> **WHAT TO WORK ON**:
From the entries below, print exactly the span beginning with the line holding "Light-chain Thr96Tyr, with" and ending with the line holding "## Design 4: light-chain Thr96Ser", endpoints included, and skip any pictures.

--

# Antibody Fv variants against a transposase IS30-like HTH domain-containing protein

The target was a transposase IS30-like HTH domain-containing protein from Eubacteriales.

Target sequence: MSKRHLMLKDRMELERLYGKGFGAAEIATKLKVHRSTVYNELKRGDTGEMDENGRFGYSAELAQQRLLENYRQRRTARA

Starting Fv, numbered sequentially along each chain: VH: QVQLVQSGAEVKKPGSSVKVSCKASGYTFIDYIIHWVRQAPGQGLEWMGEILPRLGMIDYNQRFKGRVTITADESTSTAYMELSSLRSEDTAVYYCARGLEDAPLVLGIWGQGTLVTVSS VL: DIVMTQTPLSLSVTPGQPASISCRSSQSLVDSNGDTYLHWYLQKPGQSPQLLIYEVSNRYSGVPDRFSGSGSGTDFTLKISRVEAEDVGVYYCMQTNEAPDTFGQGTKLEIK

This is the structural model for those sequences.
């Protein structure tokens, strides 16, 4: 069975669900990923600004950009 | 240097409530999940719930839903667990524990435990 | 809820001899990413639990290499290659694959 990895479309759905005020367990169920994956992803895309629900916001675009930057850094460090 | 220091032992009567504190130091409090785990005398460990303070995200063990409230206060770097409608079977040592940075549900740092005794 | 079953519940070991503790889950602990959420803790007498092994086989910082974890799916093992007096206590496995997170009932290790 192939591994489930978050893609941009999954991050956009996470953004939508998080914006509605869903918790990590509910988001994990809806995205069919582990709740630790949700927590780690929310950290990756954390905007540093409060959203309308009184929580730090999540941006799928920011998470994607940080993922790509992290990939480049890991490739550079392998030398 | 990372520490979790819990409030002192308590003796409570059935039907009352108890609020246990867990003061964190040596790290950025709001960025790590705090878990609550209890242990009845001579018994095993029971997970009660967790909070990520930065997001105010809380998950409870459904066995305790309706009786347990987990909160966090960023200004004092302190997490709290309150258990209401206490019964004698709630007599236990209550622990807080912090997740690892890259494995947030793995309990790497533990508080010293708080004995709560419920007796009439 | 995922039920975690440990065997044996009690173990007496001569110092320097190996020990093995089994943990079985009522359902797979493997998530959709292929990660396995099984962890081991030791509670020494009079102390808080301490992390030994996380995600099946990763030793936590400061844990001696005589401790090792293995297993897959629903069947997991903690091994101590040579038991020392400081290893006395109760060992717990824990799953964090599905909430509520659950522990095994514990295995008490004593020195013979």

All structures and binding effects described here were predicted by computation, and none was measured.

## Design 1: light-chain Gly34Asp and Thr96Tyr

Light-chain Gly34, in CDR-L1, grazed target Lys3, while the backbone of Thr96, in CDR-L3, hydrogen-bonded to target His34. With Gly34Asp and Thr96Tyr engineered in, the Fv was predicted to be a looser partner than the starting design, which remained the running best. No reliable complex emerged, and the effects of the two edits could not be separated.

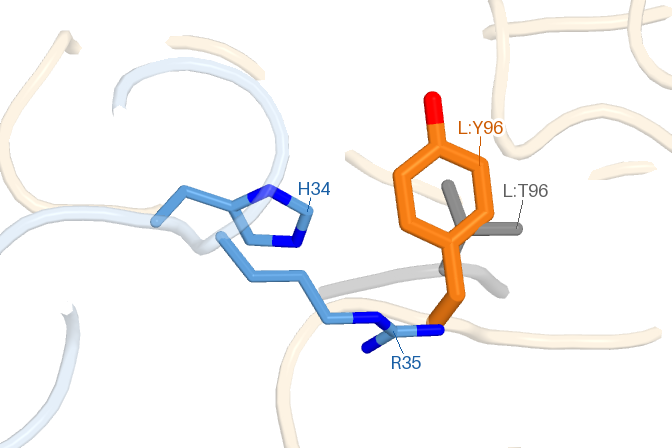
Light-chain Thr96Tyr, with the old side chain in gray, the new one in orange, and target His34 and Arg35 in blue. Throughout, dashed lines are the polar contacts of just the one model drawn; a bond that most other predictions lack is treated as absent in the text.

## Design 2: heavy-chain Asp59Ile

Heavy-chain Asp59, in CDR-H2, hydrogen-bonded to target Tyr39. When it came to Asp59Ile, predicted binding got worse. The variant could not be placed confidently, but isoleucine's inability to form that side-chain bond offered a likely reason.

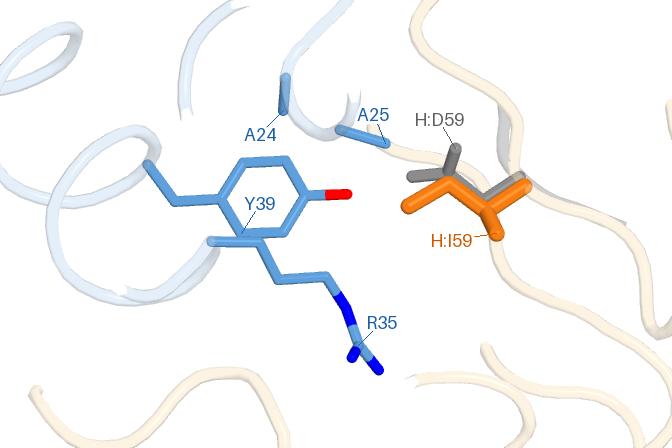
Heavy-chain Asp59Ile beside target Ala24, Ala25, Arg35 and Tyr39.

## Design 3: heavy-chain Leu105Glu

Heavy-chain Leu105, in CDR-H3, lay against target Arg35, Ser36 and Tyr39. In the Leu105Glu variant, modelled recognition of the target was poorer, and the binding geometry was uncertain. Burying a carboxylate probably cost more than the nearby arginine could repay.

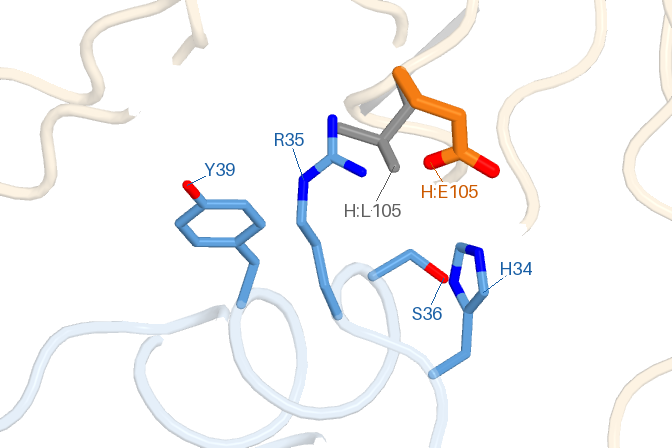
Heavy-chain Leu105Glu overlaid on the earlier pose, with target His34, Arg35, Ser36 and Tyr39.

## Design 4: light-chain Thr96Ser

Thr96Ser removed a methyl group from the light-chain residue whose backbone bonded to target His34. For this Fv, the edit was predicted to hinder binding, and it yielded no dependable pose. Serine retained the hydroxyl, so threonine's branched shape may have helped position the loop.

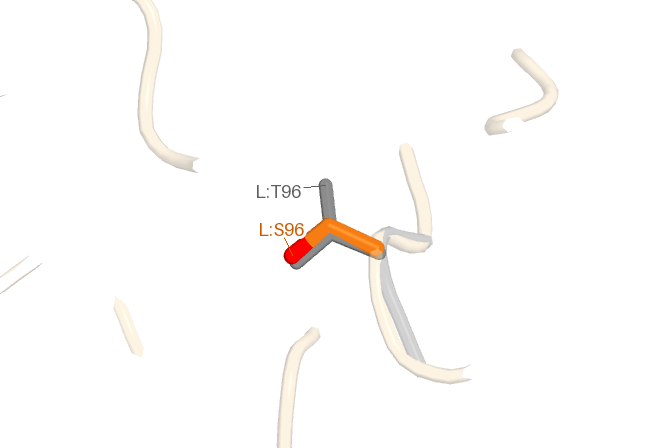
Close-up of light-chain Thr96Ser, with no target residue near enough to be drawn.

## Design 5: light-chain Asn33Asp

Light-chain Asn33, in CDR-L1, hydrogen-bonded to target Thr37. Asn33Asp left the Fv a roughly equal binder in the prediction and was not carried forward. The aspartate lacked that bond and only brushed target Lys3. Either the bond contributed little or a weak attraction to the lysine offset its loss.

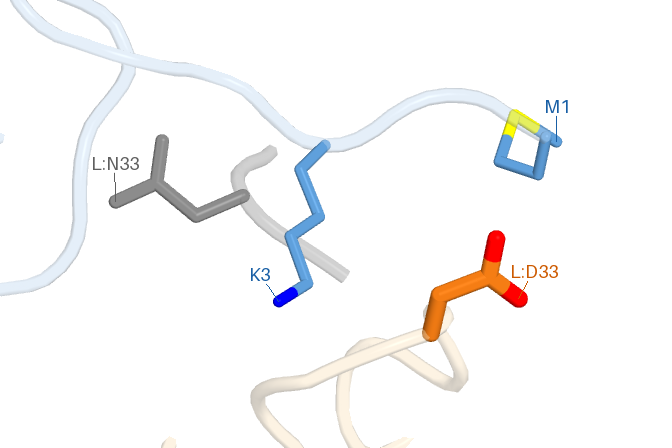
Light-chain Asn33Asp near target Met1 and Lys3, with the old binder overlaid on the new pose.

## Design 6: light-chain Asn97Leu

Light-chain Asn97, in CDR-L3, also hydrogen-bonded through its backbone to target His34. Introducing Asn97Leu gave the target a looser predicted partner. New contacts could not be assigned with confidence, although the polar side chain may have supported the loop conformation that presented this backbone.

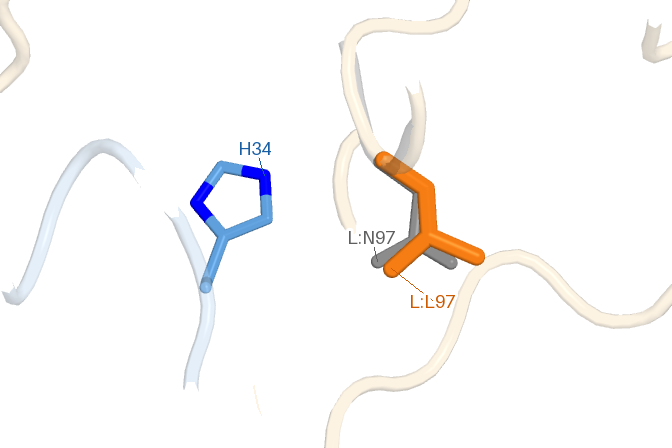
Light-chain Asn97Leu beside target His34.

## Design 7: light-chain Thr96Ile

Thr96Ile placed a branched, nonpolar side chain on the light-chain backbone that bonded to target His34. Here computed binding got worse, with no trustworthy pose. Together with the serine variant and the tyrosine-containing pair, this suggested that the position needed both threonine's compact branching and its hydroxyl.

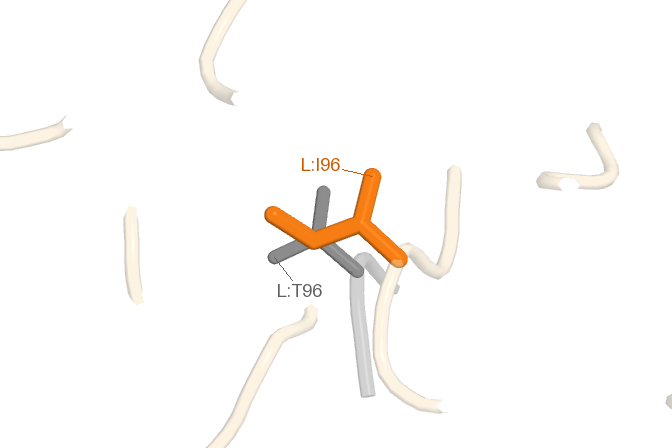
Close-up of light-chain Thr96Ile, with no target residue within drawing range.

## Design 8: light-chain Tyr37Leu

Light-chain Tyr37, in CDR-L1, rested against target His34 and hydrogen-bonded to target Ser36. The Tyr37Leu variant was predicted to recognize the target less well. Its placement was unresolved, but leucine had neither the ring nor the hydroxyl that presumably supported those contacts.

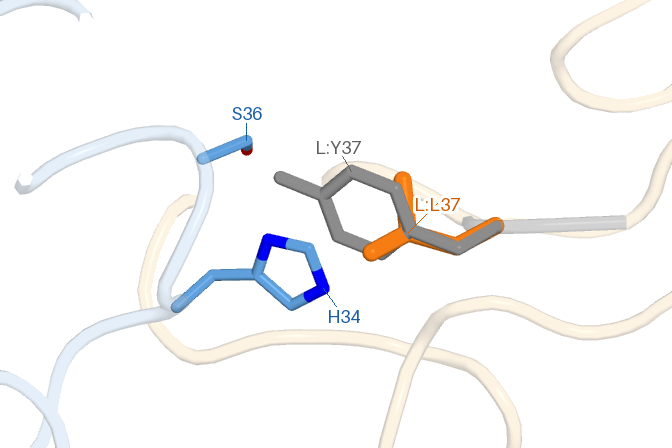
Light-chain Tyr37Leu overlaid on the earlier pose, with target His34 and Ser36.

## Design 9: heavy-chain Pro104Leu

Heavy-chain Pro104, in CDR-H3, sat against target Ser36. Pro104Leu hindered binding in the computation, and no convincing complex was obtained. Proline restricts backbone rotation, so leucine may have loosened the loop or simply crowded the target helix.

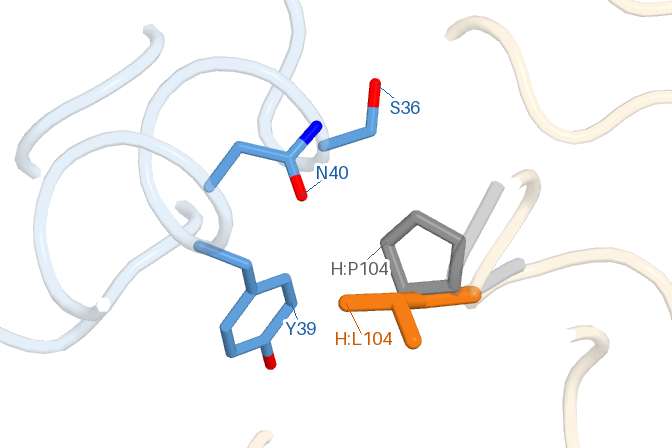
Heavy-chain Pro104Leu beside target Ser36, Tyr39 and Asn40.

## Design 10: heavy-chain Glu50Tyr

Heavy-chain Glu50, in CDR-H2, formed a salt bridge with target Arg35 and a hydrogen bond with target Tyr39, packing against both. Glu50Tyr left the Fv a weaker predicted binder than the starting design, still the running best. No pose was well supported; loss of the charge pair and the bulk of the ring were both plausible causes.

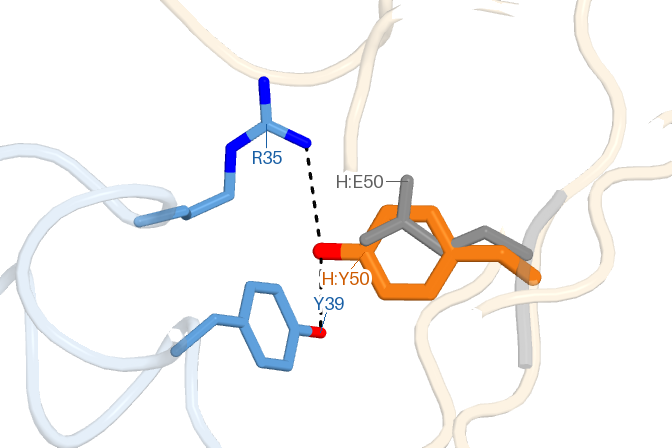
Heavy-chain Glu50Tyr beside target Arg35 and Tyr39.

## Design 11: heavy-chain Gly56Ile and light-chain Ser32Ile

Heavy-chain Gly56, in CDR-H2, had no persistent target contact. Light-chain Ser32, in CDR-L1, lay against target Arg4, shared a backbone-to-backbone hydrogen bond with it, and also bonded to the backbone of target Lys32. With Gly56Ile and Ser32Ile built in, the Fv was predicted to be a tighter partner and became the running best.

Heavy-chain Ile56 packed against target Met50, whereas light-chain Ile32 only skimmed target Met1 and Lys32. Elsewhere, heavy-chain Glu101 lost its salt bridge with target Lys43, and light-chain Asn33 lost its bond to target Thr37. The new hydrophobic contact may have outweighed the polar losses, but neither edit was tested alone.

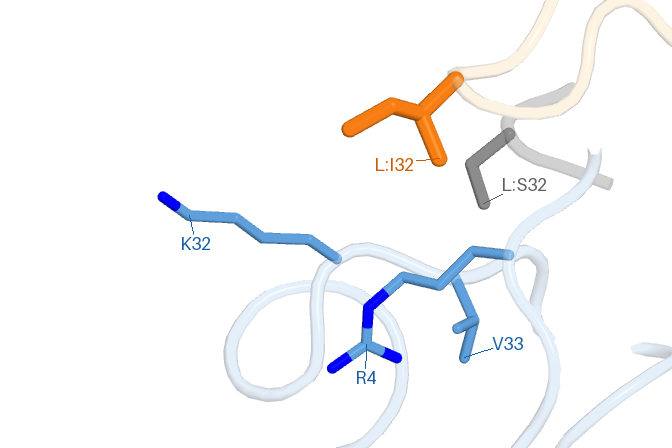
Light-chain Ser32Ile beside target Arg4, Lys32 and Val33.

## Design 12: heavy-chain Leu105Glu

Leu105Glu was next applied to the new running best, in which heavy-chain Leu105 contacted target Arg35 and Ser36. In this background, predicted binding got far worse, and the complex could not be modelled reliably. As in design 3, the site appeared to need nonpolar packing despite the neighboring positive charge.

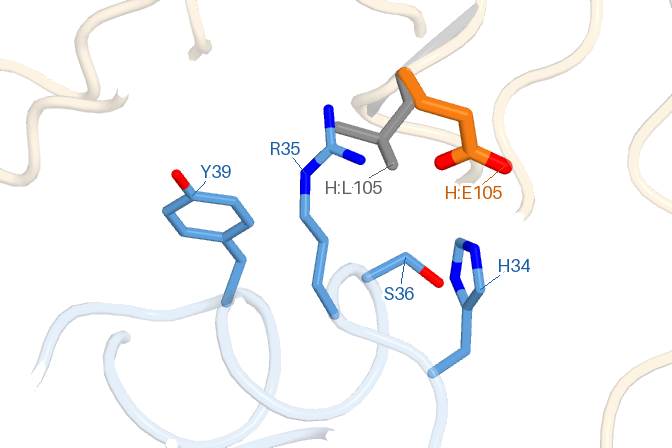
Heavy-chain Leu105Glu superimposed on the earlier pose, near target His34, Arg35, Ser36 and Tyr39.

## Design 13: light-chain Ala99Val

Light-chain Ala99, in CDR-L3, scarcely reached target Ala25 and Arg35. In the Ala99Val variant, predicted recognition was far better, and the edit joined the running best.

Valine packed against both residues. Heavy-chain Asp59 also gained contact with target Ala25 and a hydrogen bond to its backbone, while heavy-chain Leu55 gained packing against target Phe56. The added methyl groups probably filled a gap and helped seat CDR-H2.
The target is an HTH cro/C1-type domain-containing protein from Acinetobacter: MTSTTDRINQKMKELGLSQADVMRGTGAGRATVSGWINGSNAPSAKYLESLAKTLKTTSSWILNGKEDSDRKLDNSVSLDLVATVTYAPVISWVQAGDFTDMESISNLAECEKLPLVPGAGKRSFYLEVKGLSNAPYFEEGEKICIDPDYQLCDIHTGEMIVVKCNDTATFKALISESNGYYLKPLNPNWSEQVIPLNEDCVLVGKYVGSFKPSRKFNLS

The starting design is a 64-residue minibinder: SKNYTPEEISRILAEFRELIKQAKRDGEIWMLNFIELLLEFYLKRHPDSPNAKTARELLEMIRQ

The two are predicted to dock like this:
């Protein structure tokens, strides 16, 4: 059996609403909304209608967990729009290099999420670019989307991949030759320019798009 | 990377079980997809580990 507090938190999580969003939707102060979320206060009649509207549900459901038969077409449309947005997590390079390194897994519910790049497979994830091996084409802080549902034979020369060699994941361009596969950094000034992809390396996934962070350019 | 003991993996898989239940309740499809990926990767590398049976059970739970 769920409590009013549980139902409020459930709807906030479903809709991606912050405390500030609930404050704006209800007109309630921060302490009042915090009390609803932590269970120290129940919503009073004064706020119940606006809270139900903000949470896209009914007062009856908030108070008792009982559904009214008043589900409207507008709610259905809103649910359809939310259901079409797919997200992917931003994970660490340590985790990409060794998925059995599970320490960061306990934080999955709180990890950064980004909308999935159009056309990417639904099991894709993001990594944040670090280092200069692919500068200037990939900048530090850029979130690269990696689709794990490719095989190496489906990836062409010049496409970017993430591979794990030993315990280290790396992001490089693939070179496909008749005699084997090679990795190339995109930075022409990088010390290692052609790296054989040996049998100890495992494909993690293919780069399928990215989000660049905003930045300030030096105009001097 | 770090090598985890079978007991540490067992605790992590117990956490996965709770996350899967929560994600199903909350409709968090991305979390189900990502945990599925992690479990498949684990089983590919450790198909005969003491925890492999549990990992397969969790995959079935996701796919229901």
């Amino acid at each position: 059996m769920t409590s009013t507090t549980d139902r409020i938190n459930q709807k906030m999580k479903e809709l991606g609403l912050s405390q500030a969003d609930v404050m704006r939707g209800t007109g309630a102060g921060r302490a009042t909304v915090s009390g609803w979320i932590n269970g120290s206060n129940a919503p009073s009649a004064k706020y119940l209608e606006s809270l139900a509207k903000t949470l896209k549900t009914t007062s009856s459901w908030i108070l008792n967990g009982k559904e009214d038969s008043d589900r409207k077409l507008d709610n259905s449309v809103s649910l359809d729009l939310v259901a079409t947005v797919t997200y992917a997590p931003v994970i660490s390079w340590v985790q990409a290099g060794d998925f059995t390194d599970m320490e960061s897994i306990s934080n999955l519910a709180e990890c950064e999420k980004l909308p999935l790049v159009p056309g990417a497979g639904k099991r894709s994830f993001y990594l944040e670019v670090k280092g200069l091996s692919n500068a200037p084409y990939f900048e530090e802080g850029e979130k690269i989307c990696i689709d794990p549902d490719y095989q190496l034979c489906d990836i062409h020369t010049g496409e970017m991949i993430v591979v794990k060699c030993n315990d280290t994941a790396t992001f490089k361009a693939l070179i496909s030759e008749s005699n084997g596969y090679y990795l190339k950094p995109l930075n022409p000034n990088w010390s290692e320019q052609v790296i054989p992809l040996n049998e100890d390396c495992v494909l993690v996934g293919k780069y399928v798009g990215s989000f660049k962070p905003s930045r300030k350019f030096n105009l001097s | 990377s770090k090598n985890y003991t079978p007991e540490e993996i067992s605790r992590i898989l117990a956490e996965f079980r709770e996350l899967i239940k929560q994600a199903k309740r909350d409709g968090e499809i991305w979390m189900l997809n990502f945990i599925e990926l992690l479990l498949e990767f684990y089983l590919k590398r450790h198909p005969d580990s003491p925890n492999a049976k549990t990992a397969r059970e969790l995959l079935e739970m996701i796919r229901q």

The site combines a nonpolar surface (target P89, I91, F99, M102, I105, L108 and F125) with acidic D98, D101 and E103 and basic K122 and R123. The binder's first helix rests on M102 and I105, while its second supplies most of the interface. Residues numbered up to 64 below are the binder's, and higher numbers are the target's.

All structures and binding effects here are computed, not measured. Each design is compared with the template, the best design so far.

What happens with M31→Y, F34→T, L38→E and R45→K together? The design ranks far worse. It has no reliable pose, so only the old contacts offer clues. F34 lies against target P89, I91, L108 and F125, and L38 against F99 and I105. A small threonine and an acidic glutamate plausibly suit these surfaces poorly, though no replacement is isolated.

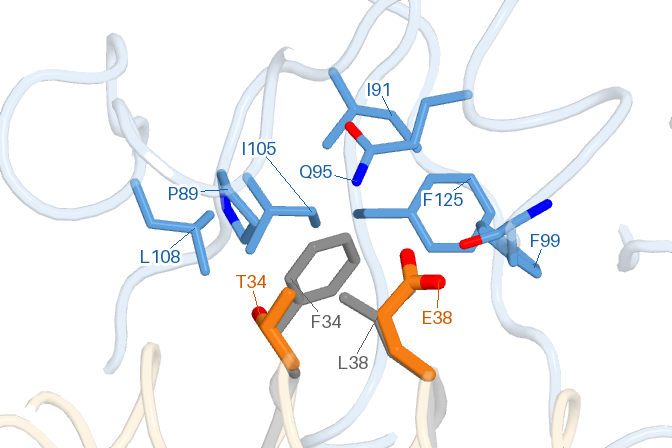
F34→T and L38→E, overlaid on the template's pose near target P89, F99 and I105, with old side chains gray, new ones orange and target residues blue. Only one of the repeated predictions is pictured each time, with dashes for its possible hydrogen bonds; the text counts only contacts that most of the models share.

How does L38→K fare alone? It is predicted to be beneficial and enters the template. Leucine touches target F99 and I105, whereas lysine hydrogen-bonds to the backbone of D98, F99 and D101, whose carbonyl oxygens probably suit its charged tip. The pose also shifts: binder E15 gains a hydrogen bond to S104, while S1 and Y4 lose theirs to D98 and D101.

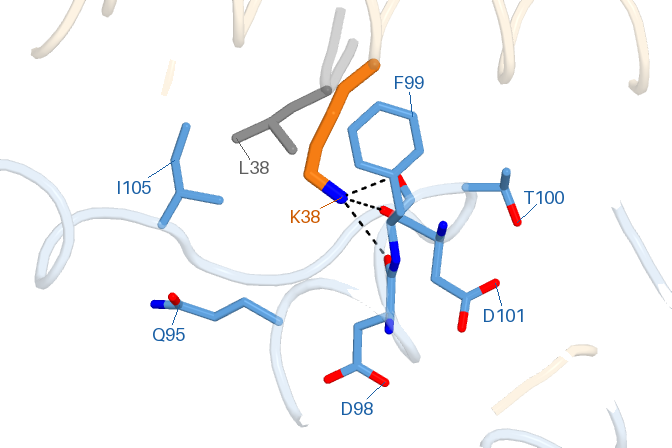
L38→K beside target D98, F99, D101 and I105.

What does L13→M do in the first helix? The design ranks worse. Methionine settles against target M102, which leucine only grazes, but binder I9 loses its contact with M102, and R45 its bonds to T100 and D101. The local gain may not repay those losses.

--

> **RESPONSE TO THIS EXERCISE**:
Light-chain Thr96Tyr, with the old side chain in gray, the new one in orange, and target His34 and Arg35 in blue. Throughout, dashed lines are the polar contacts of just the one model drawn; a bond that most other predictions lack is treated as absent in the text.

## Design 2: heavy-chain Asp59Ile

Heavy-chain Asp59, in CDR-H2, hydrogen-bonded to target Tyr39. When it came to Asp59Ile, predicted binding got worse. The variant could not be placed confidently, but isoleucine's inability to form that side-chain bond offered a likely reason.

Heavy-chain Asp59Ile beside target Ala24, Ala25, Arg35 and Tyr39.

## Design 3: heavy-chain Leu105Glu

Heavy-chain Leu105, in CDR-H3, lay against target Arg35, Ser36 and Tyr39. In the Leu105Glu variant, modelled recognition of the target was poorer, and the binding geometry was uncertain. Burying a carboxylate probably cost more than the nearby arginine could repay.

Heavy-chain Leu105Glu overlaid on the earlier pose, with target His34, Arg35, Ser36 and Tyr39.

## Design 4: light-chain Thr96Ser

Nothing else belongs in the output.